Adjustments of global and hindlimb local properties during the terrestrial locomotion of the common quail (Coturnix coturnix)

Abstract

Summary Increasing insight into neuro-mechanical control strategies during perturbed locomotion is gained. In contrast, more general analyses on simple model (template) related parameters during avian terrestrial locomotion are still rare. Quails kinematic data obtained using X-ray videography combined with ground reaction force measurements were used as a basis to investigate how "global" template and "local" leg joint parameters in this small predominantly terrestrial bird change with speed and gait. Globally, quail locomotion approximates a spring-like behavior in all investigated gaits. However, ground reaction forces are more vertically oriented which may help to balance the trunk. At the joint level, practically all the spring like work was found to occur in the ITJ (intertarsal joint). From walking to grounded running the local stiffness of the ITJ decreases similarly to the reduction observed in global leg stiffness. Thus, in gaits without aerial phases the quails may modulate ITJ stiffness to regulate global leg stiffness, and therefore gait changes, to a significant degree.

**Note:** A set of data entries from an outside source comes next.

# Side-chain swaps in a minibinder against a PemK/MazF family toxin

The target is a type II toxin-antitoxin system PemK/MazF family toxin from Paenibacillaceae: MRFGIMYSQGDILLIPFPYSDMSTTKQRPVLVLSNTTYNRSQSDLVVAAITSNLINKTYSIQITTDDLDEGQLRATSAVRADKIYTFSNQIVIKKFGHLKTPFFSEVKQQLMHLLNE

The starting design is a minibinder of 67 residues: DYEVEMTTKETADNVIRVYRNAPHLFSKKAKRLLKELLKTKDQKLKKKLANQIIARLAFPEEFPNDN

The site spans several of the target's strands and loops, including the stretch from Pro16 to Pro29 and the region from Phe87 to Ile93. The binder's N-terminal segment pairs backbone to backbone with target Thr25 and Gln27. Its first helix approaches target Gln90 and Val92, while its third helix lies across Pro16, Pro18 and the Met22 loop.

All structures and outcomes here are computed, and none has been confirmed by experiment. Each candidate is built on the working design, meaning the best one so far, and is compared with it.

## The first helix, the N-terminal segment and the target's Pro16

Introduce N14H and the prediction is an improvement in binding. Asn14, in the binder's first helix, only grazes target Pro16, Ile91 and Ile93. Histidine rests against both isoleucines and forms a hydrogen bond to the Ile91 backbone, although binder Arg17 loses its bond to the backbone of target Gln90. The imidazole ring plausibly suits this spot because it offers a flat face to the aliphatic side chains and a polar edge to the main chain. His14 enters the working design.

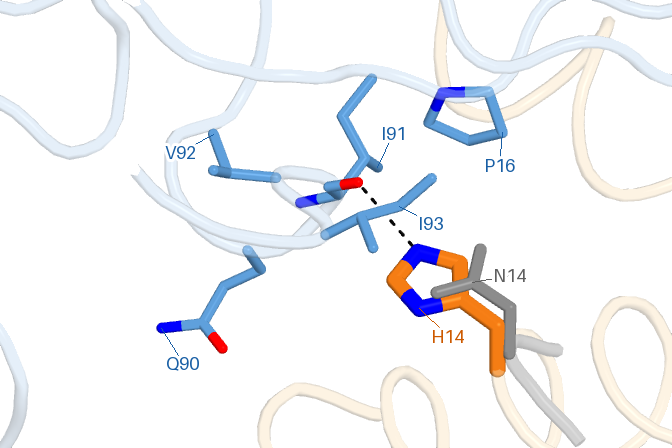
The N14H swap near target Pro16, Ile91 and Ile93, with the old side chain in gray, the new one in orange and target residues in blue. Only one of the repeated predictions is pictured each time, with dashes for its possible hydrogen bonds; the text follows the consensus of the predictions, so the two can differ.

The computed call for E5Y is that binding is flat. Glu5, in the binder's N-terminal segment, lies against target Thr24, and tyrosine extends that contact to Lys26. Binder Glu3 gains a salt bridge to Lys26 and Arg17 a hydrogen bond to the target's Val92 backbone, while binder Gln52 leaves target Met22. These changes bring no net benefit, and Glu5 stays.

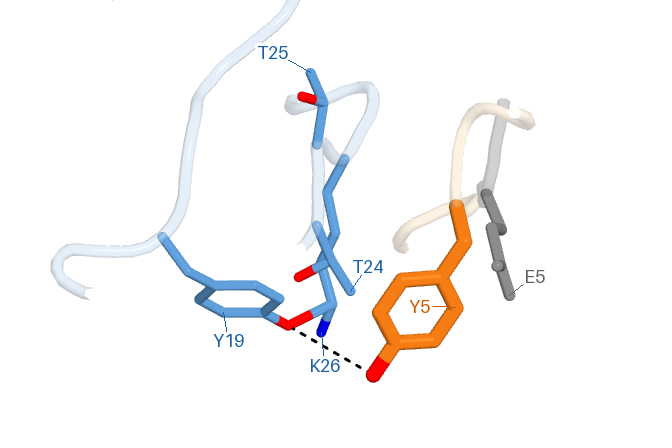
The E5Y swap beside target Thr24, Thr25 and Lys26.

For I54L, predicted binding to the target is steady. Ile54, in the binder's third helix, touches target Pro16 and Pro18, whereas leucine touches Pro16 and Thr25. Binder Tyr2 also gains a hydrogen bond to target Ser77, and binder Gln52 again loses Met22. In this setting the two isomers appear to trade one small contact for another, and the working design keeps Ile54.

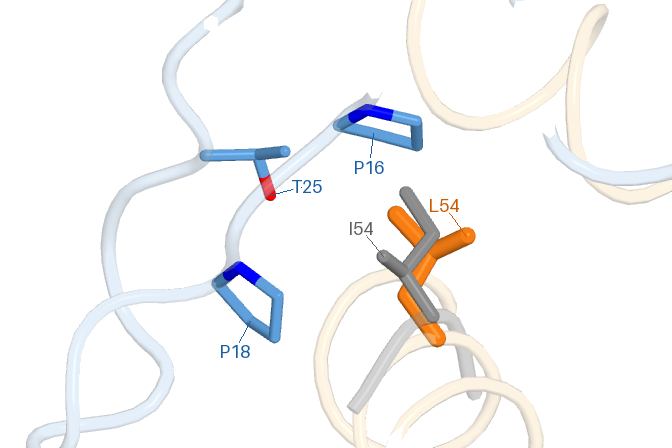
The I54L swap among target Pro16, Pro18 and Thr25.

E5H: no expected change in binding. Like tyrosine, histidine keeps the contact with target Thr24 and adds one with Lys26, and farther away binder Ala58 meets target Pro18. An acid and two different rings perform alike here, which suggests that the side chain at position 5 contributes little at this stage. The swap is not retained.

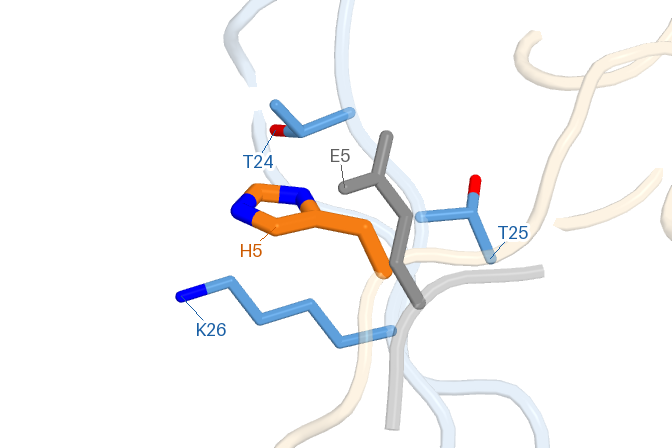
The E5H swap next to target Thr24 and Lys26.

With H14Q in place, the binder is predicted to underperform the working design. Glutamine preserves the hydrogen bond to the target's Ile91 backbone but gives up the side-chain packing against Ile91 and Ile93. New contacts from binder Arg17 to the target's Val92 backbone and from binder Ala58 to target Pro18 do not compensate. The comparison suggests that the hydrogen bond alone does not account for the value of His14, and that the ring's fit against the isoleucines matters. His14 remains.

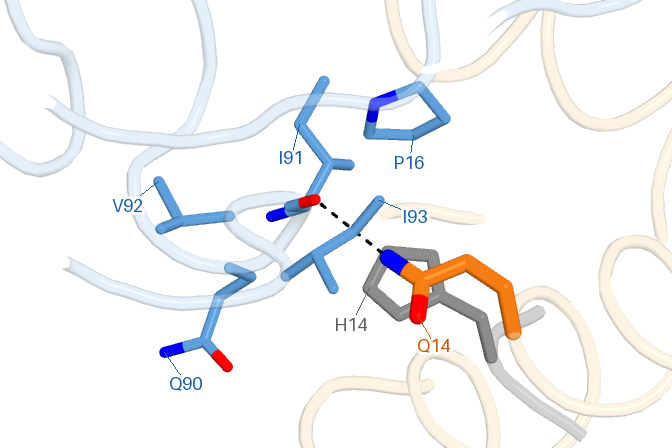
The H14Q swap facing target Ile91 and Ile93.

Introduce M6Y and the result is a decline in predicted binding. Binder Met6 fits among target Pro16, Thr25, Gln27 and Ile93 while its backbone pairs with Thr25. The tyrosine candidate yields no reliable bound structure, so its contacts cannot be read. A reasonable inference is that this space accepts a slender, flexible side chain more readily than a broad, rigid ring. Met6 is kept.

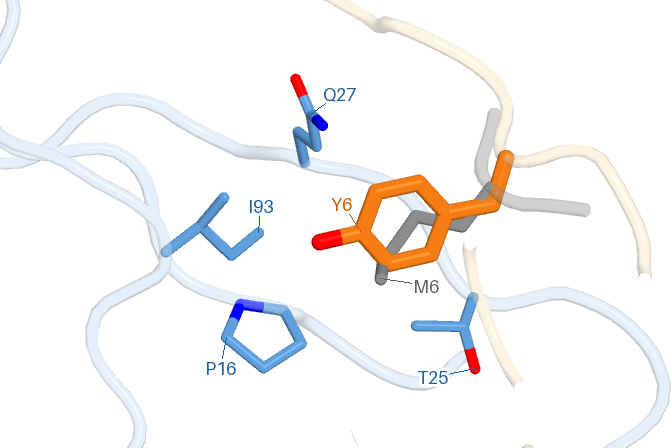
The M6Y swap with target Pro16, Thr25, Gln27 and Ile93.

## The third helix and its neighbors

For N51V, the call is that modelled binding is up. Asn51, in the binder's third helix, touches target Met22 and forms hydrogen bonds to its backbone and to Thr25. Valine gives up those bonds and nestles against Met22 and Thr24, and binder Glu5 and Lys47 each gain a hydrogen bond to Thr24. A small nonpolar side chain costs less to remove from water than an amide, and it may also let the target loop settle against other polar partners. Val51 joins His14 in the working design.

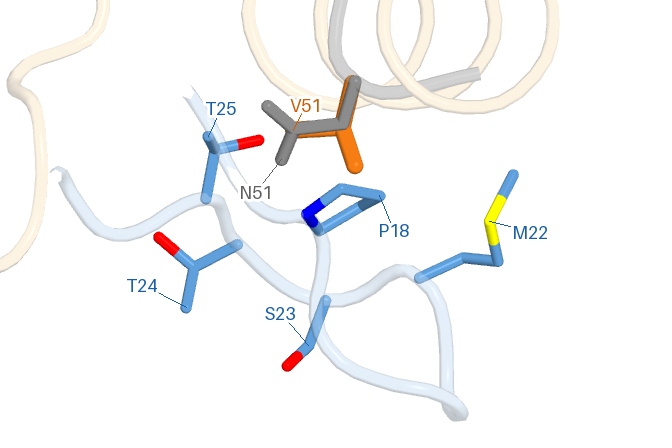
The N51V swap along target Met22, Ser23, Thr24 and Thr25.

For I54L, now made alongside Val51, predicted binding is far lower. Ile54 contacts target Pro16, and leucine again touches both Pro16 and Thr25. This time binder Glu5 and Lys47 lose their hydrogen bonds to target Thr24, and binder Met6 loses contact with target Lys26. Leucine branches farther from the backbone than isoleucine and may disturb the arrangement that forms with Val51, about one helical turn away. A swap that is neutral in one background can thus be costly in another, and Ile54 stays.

At higher speeds leg compression and leg stiffness are increased (the latter to values not significantly different to those obtained during walking). This enables the animals to shorten contact time and to generate aerial phases (running). However, we did not observe a change in the stiffness in the ITJ with a change of gait from grounded running to running. We hypothesize that a more extended leg at touch-down, controlled by the joint angles in knee and ITJ, has an important influence in the leg stiffness adjustment process during running.